If you sit down for that task and it’s not feeling good after thirty minutes of consistent effort, then don’t push yourself. Seriously. Especially if that task is writing a book!
And when you do stop, DO NOT FEEL GUILTY ABOUT YOUR CHOICE. You are protecting your future productivity and wellbeing by making this decision to “procrastinate” today.
And that’s it. That’s all you have to do. Give it thirty minutes and see how you’re feeling. I bet soon enough, like me, you’ll start to get a sense for when your body craves a break because it needs it…versus when you’re simply letting ye olde inertia win.
One last thing: I know I said the work gives me energy. It does absolutely.
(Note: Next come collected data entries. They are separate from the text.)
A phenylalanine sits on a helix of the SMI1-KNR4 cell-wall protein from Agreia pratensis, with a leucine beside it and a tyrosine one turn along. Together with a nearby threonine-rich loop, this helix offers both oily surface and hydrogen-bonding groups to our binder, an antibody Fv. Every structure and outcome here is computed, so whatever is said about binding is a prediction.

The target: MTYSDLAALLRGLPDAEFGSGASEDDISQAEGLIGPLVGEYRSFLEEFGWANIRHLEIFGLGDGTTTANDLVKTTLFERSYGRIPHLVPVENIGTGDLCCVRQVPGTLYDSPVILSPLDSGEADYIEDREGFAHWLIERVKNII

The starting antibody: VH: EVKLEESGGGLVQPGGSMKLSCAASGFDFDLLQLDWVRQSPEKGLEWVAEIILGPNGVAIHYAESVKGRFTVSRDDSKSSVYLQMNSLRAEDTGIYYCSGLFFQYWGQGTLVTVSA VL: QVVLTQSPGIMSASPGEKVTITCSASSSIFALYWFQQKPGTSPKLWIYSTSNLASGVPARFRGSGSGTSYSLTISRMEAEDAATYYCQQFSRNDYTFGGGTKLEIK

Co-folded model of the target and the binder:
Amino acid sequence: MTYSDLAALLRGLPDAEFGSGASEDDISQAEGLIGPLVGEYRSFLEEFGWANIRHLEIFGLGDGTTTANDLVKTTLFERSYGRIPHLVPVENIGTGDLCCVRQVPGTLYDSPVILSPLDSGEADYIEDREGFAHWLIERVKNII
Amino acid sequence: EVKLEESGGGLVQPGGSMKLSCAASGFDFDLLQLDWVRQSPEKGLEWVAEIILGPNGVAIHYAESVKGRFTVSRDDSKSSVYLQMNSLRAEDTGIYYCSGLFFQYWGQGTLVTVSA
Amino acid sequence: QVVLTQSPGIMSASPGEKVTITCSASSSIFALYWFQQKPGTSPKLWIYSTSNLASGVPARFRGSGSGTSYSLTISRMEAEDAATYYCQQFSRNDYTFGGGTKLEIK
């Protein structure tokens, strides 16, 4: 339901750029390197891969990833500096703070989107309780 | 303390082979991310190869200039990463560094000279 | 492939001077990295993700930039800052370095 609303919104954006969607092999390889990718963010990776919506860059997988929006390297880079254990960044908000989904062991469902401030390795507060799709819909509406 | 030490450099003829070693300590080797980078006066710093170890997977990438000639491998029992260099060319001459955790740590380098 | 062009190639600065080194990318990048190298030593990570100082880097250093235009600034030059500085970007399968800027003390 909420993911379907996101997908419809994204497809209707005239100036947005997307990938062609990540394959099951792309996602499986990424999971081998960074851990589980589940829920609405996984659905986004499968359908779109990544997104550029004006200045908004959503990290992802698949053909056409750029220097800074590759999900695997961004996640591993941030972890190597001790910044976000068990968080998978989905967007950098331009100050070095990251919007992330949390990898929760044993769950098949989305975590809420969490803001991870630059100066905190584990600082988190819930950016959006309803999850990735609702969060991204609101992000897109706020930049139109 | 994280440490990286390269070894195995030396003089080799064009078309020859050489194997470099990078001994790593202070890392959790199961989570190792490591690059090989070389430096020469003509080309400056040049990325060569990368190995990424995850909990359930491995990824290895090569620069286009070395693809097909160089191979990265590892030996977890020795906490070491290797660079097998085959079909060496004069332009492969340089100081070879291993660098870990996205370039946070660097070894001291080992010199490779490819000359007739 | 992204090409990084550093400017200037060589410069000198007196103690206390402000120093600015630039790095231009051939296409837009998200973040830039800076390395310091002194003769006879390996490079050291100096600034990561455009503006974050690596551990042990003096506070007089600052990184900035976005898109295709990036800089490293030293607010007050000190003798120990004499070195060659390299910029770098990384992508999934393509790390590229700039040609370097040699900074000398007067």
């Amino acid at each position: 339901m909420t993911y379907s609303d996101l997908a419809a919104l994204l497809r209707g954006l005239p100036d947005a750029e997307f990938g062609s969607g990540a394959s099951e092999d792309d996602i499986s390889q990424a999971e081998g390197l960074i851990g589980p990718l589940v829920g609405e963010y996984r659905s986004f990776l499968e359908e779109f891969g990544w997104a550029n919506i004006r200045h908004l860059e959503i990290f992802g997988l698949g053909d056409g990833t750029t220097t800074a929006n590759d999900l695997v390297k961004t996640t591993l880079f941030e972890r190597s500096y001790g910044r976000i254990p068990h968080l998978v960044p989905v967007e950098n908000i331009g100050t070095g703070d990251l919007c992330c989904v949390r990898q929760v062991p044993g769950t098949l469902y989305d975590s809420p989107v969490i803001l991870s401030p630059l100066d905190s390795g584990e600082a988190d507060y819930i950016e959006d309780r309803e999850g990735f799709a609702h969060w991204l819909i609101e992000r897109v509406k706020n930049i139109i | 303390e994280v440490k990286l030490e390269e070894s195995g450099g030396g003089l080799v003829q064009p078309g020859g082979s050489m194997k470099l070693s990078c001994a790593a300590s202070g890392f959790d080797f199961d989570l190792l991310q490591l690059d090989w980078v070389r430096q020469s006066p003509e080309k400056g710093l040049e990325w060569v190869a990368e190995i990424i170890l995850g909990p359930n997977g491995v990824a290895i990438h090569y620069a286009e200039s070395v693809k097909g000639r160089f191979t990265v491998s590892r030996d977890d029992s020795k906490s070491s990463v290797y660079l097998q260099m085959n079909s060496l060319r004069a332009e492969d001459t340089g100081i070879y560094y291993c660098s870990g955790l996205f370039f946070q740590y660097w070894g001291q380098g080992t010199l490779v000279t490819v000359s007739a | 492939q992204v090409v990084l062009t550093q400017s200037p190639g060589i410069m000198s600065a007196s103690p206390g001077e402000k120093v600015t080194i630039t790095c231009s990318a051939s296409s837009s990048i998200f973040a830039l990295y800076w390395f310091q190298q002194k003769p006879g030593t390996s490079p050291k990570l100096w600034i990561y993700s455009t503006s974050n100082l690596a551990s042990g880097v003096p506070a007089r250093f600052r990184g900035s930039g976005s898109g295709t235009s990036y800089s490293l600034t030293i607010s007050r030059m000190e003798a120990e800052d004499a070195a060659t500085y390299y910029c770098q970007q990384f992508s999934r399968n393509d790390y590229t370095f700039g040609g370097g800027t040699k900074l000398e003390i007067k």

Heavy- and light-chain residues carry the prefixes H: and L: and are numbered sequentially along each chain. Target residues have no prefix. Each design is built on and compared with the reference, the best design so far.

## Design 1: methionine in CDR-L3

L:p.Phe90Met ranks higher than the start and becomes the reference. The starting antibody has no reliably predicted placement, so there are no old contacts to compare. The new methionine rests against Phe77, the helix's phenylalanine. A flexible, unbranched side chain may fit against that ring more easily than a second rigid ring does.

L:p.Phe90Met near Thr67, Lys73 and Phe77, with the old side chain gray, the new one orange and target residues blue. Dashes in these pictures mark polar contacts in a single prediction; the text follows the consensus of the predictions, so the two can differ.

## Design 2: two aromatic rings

That is why I’m writing this newsletter right now even though my stomach wants me to vomit.
But the work I’m doing at this moment isn't the work of writing a book. The empathy well my characters draw from is totally empty. I can’t feel the story at all. In fact, it feels like I just have no words left.
Which means I have to physically and mentally recover. First by writing this newsletter; then by reading on the couch for a few hours.
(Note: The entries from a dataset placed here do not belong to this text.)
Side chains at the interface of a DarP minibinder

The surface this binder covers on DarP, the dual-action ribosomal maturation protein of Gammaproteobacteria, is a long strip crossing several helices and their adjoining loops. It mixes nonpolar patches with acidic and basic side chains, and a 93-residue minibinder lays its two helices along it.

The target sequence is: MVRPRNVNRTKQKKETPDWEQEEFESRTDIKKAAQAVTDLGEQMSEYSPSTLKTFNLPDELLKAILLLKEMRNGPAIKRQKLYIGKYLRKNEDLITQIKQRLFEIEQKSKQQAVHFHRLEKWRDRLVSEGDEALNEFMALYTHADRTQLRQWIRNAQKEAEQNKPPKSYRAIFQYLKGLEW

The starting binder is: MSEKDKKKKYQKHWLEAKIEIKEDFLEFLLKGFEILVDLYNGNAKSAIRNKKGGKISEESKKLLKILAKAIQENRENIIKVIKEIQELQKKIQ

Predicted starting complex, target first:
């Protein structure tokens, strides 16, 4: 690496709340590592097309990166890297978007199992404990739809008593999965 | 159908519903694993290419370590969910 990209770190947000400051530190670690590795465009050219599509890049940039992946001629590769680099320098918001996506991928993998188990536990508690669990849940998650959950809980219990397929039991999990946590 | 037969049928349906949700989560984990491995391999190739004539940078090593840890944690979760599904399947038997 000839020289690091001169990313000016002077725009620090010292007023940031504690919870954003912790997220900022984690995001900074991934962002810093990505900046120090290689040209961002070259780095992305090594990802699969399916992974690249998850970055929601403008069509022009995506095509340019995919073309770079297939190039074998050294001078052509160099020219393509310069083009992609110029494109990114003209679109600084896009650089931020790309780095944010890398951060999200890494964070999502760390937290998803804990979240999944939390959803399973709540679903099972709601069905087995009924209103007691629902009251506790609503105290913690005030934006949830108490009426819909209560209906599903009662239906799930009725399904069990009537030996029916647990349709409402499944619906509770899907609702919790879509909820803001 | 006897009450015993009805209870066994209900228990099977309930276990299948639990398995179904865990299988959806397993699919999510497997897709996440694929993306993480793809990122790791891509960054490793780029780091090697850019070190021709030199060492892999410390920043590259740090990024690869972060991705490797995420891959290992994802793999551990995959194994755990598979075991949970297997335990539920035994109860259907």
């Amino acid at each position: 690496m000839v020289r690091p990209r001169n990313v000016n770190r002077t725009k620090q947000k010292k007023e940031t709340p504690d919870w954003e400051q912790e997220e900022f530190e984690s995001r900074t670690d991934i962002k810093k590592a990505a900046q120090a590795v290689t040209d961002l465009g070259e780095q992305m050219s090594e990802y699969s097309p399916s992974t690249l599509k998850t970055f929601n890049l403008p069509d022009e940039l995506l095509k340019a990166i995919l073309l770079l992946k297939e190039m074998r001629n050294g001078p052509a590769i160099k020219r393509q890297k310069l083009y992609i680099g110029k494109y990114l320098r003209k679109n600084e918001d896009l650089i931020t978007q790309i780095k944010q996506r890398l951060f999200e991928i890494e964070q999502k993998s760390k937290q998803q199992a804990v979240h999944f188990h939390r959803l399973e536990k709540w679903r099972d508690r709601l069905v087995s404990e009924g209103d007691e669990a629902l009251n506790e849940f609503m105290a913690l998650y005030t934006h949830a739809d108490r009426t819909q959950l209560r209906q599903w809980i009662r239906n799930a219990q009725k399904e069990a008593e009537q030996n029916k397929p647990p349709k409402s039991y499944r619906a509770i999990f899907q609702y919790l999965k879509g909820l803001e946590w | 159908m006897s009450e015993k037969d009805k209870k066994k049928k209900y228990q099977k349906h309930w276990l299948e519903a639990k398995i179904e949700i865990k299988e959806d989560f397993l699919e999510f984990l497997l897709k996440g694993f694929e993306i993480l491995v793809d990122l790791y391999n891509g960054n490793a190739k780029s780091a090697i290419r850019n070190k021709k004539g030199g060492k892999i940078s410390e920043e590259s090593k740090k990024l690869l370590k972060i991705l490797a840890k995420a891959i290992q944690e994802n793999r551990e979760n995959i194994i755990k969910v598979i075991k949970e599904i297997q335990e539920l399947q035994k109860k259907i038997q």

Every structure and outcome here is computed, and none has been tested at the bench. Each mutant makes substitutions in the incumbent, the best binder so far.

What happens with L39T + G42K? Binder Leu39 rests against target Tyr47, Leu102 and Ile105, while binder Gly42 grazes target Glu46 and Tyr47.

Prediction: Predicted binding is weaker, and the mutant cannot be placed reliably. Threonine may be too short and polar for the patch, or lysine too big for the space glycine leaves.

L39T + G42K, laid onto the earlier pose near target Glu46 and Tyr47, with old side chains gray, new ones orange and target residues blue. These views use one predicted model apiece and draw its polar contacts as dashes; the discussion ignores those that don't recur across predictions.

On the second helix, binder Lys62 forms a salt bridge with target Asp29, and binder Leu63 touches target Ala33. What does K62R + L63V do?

And I know the choice to take those child-free hours to “procrastinate” will help me get back to the words sooner and ultimately make me write faster than if I just keep pushing.
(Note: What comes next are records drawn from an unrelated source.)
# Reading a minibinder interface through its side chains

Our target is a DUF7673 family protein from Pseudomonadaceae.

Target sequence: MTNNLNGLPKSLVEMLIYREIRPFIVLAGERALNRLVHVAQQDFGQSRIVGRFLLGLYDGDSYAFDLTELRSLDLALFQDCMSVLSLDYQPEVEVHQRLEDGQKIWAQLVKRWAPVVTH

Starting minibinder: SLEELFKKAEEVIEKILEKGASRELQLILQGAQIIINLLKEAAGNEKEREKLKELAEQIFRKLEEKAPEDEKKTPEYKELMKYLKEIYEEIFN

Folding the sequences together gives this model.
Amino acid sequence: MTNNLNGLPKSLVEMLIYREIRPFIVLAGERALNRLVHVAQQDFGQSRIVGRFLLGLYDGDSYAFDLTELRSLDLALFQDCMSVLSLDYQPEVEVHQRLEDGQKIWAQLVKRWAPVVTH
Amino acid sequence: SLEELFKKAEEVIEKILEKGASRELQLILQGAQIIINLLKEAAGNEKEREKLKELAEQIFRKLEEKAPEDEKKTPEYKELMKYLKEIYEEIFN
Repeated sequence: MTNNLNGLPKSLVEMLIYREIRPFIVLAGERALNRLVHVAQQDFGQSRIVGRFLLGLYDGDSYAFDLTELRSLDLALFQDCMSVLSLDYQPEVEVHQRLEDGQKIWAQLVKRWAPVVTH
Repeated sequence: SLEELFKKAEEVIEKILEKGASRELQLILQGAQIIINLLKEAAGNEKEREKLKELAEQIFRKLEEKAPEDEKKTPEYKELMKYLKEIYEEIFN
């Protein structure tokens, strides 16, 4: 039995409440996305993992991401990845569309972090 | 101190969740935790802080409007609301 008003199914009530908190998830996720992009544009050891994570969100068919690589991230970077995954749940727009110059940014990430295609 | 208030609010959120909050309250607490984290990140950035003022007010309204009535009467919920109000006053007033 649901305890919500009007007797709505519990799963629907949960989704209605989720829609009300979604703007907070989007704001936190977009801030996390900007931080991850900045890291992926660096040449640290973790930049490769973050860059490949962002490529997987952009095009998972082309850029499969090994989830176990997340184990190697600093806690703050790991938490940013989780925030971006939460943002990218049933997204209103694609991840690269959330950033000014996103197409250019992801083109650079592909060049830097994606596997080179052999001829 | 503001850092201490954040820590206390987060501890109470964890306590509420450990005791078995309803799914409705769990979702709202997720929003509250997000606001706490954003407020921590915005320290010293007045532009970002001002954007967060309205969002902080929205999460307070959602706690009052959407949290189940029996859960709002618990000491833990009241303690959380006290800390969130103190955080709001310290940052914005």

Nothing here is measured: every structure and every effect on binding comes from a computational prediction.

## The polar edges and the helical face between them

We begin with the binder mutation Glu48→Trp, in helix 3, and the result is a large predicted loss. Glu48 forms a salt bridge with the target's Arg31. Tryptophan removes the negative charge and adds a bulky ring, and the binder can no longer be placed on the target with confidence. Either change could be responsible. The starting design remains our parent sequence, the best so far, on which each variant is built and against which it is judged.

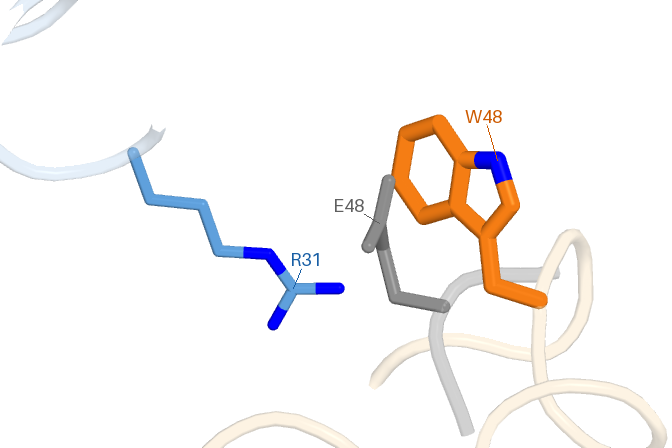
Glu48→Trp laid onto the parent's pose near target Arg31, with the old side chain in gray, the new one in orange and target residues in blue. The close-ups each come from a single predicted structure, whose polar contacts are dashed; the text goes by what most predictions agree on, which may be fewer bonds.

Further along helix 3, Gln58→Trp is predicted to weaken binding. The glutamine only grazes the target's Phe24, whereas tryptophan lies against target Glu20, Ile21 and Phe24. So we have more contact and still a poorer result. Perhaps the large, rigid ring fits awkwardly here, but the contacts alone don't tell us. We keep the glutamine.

You tell me: do you have any tips or tricks for sensing when you’ve entered burnout range and it’s not just procrastination?
Have I ever shared that Iseult’s Threadwitchery is a reflection of my own experience? She is so overwhelmed by everyone else’s emotions, she can’t discern her own. That is me, if magnified for…you know. Plot and conflict.
I know the hospital’s radiology department so well after the past month, y’all. Multiple X-rays, ultrasounds, a CT scan, and an MRI! What’s left to look at at this point, huh?
And lest you think writing doesn’t consume much energy, please consider that our brains are by far the most calorically demanding organs in our bodies! They use 20% of our energy, so if you spend your day thinking really hard…well yeah, that number will go up!
I really appreciated this newsletter today! Between just general hustle culture and then my adhd people pleaser parts, this is something I've struggled with for a long time. This year, I've really tried to focus on the fact that all my time at home on weekends doesn't need to be productive. Just because I'm home and there are important things to be done, sometimes I need to veg more to get through the week and not burn out. It actually ends up giving me more energy when I do go to do the important things and I get them done quicker and more enthusiastically
The empathy well. Wow, that makes so much sense. The creative well made sense too, but empathy well resonates a little deeper because I have to be able to empathize with my characters to write.
I've been dancing on the edge of "am I just tired, or am I almost burned out" this week (definitely due to lots of Big Life Changes and grad school), so something I'm doing for myself is taking more time away from my computer screens and making food (been on a healthy smoothie kick) or going for a walk with my dog. I try to do something "productive" (look, yes, rearranging my bookshelves for the nth time is productive) or good for me so my brain is a little nicer about it. Sometimes I just sit on the floor and listen to music.